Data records
· · · · · · ·
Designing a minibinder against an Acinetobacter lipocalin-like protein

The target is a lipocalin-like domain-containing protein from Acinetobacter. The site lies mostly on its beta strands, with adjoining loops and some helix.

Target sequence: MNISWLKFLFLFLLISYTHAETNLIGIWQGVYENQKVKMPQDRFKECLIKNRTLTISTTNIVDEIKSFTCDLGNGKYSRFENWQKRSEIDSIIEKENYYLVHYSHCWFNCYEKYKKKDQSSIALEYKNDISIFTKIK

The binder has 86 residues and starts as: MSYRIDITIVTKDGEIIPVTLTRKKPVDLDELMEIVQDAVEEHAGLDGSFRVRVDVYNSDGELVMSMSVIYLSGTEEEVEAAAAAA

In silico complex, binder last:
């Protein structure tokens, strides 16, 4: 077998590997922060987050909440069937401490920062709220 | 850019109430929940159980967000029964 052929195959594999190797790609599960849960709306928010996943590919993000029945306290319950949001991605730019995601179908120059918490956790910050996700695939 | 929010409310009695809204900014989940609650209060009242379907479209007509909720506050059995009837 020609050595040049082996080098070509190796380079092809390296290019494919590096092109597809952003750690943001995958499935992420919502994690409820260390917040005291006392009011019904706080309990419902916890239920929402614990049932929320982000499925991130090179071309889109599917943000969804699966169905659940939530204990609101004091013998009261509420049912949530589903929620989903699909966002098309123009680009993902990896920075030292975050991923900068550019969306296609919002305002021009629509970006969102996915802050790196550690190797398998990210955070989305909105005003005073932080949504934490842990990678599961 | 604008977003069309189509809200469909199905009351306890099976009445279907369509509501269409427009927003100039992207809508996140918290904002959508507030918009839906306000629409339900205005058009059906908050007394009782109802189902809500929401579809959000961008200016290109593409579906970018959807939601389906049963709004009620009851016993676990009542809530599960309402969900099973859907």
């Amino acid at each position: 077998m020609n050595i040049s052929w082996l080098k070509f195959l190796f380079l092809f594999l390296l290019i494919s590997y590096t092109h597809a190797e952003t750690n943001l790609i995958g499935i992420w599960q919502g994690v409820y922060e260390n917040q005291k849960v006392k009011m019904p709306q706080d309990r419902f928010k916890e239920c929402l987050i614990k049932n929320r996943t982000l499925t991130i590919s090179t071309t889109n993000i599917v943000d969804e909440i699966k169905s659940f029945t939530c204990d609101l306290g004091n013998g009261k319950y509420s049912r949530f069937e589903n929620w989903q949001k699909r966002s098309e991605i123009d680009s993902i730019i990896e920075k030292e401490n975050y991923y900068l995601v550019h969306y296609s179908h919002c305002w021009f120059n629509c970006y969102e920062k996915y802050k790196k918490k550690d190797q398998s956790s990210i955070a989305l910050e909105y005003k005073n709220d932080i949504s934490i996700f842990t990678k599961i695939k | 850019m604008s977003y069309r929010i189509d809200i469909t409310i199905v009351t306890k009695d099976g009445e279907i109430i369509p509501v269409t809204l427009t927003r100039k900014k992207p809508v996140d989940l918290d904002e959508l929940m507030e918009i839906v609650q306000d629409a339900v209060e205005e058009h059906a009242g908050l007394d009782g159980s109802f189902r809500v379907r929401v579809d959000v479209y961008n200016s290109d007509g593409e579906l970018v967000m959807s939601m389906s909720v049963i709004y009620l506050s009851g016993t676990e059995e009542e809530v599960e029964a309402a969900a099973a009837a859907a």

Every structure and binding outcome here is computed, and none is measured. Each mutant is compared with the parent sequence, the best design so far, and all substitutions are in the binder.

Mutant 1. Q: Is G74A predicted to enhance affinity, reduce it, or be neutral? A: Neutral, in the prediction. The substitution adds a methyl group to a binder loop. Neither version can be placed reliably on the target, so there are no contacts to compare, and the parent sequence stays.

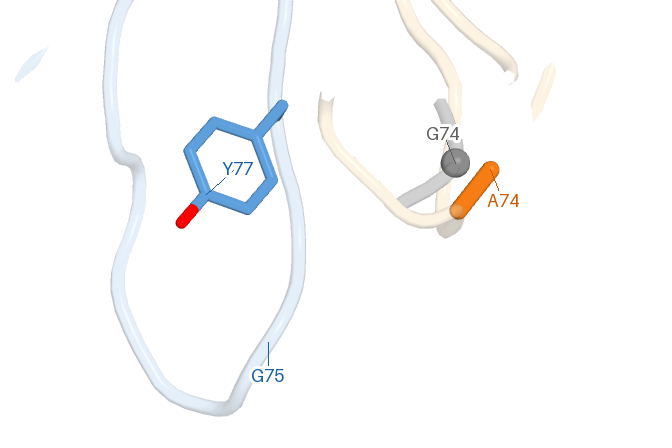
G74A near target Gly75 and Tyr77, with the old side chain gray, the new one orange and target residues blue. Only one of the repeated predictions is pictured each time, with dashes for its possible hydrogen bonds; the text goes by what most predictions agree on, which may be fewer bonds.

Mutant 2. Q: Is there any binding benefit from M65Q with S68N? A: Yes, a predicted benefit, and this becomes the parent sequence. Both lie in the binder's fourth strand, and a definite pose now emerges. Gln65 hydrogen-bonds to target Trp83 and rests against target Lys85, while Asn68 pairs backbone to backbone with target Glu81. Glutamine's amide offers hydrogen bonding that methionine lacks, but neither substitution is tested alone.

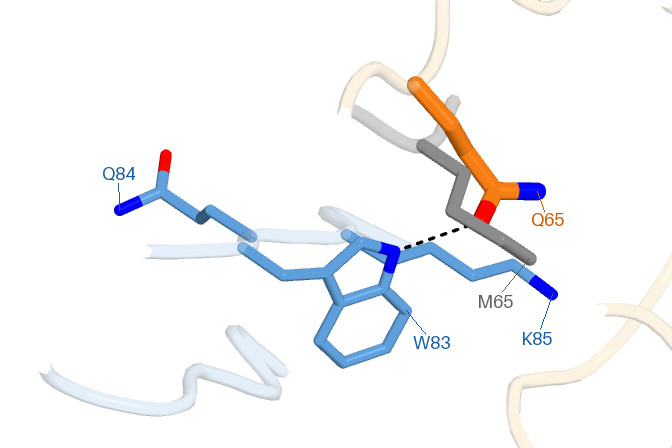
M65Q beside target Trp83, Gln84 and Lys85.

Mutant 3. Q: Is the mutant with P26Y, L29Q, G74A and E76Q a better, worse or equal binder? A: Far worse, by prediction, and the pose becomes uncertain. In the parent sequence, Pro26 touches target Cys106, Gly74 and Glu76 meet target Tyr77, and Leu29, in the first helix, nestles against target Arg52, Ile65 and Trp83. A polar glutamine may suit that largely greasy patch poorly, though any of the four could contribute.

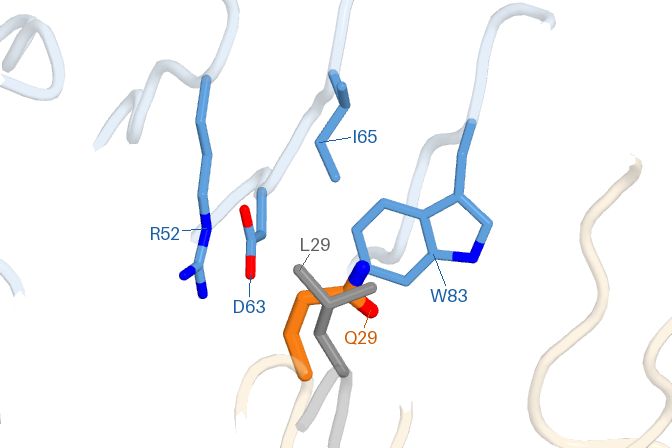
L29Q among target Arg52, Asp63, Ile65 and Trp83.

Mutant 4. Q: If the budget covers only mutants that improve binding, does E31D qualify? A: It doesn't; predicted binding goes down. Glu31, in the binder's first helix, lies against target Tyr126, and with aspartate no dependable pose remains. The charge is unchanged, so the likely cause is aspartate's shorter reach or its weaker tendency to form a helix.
· · · · · · ·
**THE TASK:**
Reproduce exactly the lines above starting at the line containing "Mutant 1. Q: Is" and ending at the line containing "L29Q among target", including both, but not the pictures.

**SOLUTION:**
Mutant 1. Q: Is G74A predicted to enhance affinity, reduce it, or be neutral? A: Neutral, in the prediction. The substitution adds a methyl group to a binder loop. Neither version can be placed reliably on the target, so there are no contacts to compare, and the parent sequence stays.

G74A near target Gly75 and Tyr77, with the old side chain gray, the new one orange and target residues blue. Only one of the repeated predictions is pictured each time, with dashes for its possible hydrogen bonds; the text goes by what most predictions agree on, which may be fewer bonds.

Mutant 2. Q: Is there any binding benefit from M65Q with S68N? A: Yes, a predicted benefit, and this becomes the parent sequence. Both lie in the binder's fourth strand, and a definite pose now emerges. Gln65 hydrogen-bonds to target Trp83 and rests against target Lys85, while Asn68 pairs backbone to backbone with target Glu81. Glutamine's amide offers hydrogen bonding that methionine lacks, but neither substitution is tested alone.

M65Q beside target Trp83, Gln84 and Lys85.

Mutant 3. Q: Is the mutant with P26Y, L29Q, G74A and E76Q a better, worse or equal binder? A: Far worse, by prediction, and the pose becomes uncertain. In the parent sequence, Pro26 touches target Cys106, Gly74 and Glu76 meet target Tyr77, and Leu29, in the first helix, nestles against target Arg52, Ile65 and Trp83. A polar glutamine may suit that largely greasy patch poorly, though any of the four could contribute.

L29Q among target Arg52, Asp63, Ile65 and Trp83.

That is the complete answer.